Luna and UST can be minted in both directions. If UST is decoupled, arbitrageurs can buy UST at a discount and mint LUNA at 1UST=1USDT, forming a "death loop" and causing LUNA to collapse. In fact, if the Luna Foundation LFG had bought more Bitcoin earlier in the up cycle (it only bought $1.5 billion in Bitcoin), and if UST to LUNA could be temporarily minted in one direction, Luna probably would not have collapsed.
MicroStrategy goes one step further. MicroStrategy’s market share issuance is one-way., it will not fall into a death spiral, and the cost is almost zero. MicroStrategy is clearly more secure than Luna. Even during the bear market in 2022, MicroStrategy's net asset premium will be as low as 60%.
Source: mstr-tracker
As long as someone is willing to buy MicroStrategy shares issued at market price, MicroStrategy will The more Bitcoins bought during its high NAV premium period, the thicker MicroStrategy’s safety cushion becomes. Used to the extreme, MicroStrategy's market value is completely equal to its Bitcoin market value, and there is no risk.
To sum up, can it be said that MicroStrategy is an enhanced version of "Grayscale+Luna"?
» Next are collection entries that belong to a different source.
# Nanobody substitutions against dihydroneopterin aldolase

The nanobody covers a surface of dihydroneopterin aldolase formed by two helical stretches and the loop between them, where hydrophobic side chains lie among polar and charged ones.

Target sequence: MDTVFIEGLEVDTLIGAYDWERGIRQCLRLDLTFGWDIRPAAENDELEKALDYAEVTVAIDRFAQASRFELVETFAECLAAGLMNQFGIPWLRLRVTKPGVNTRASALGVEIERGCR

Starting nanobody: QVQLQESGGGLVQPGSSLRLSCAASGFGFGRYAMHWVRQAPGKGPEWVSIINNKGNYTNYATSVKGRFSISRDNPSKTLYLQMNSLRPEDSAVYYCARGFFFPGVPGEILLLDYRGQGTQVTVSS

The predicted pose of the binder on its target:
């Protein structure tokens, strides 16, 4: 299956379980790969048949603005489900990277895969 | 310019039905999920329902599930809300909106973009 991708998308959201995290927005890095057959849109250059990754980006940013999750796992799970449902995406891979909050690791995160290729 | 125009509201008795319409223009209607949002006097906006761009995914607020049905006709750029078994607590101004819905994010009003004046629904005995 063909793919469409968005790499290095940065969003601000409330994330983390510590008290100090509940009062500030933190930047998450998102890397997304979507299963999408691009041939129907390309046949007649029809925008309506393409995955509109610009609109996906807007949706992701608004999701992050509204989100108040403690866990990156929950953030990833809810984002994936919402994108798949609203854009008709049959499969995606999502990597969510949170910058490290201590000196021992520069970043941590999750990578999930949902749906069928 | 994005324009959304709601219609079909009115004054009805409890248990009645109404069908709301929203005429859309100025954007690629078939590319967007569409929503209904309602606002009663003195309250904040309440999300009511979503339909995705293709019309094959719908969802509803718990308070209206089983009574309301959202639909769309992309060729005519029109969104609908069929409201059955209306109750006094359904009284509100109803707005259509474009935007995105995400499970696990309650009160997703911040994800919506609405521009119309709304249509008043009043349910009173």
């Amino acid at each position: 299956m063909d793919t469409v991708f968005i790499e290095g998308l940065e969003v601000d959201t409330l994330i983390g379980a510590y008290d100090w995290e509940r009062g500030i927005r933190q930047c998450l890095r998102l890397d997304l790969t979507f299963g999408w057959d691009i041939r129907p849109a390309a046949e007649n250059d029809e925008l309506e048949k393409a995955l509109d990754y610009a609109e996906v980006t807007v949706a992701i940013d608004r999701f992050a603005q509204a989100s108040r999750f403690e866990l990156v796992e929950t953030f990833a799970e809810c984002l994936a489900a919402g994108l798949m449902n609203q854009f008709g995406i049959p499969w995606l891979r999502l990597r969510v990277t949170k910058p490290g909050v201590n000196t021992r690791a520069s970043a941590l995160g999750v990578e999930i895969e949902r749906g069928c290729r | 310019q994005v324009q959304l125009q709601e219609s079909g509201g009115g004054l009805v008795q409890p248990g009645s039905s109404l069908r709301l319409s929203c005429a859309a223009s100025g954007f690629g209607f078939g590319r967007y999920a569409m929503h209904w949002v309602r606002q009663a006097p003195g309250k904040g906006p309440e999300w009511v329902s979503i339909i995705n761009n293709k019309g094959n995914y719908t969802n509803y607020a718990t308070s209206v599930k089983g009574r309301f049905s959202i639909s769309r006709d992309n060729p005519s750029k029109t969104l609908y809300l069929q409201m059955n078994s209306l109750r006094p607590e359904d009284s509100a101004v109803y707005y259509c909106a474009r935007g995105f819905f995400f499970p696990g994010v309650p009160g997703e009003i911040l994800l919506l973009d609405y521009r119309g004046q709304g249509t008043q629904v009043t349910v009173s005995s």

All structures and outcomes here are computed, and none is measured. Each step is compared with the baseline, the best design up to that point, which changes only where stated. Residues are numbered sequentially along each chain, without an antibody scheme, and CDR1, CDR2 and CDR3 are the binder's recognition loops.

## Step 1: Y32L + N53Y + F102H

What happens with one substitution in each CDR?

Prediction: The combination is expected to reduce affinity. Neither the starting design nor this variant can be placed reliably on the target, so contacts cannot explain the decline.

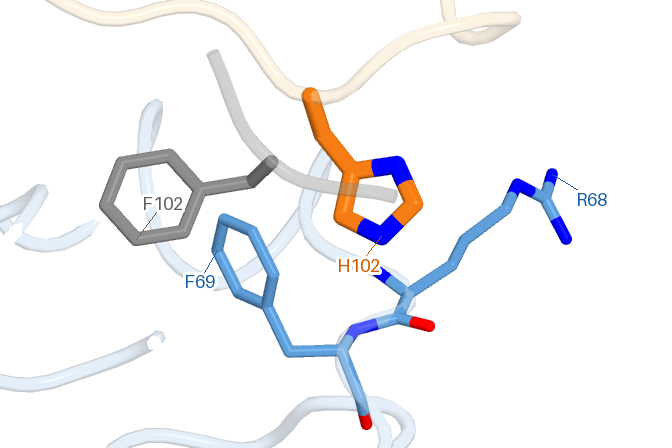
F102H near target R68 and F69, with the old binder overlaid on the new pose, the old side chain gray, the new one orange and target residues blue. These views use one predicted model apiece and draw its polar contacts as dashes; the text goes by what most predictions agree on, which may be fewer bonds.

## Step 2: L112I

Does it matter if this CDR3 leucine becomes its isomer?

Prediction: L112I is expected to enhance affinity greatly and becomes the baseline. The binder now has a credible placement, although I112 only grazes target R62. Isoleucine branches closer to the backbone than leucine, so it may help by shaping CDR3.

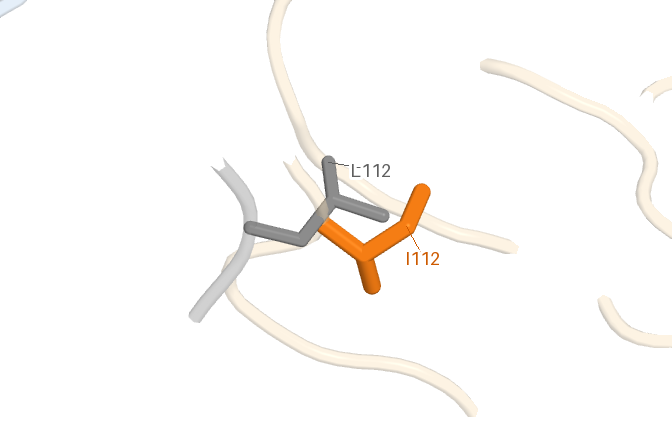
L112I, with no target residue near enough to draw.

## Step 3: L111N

Conclusion: Triple MaximismAt the Bitcoin Conference held in Nashville at the end of July 2024, MicroStrategy CEO Michael Saylor delivered a keynote speech on "Bitcoin Revolution".
After 4 years of practice, he proposed a methodology for individuals, companies, institutions and to deal with the Bitcoin revolution. He proposed a triple maximalist strategy. For companies, it means buying Bitcoin through three channels - cash flow, issuing stock when stock prices are overvalued, and issuing debt when interest rates are low.
That’s what he said, and that’s what he did.
MicroStrategy has accumulated 331,200 Bitcoins.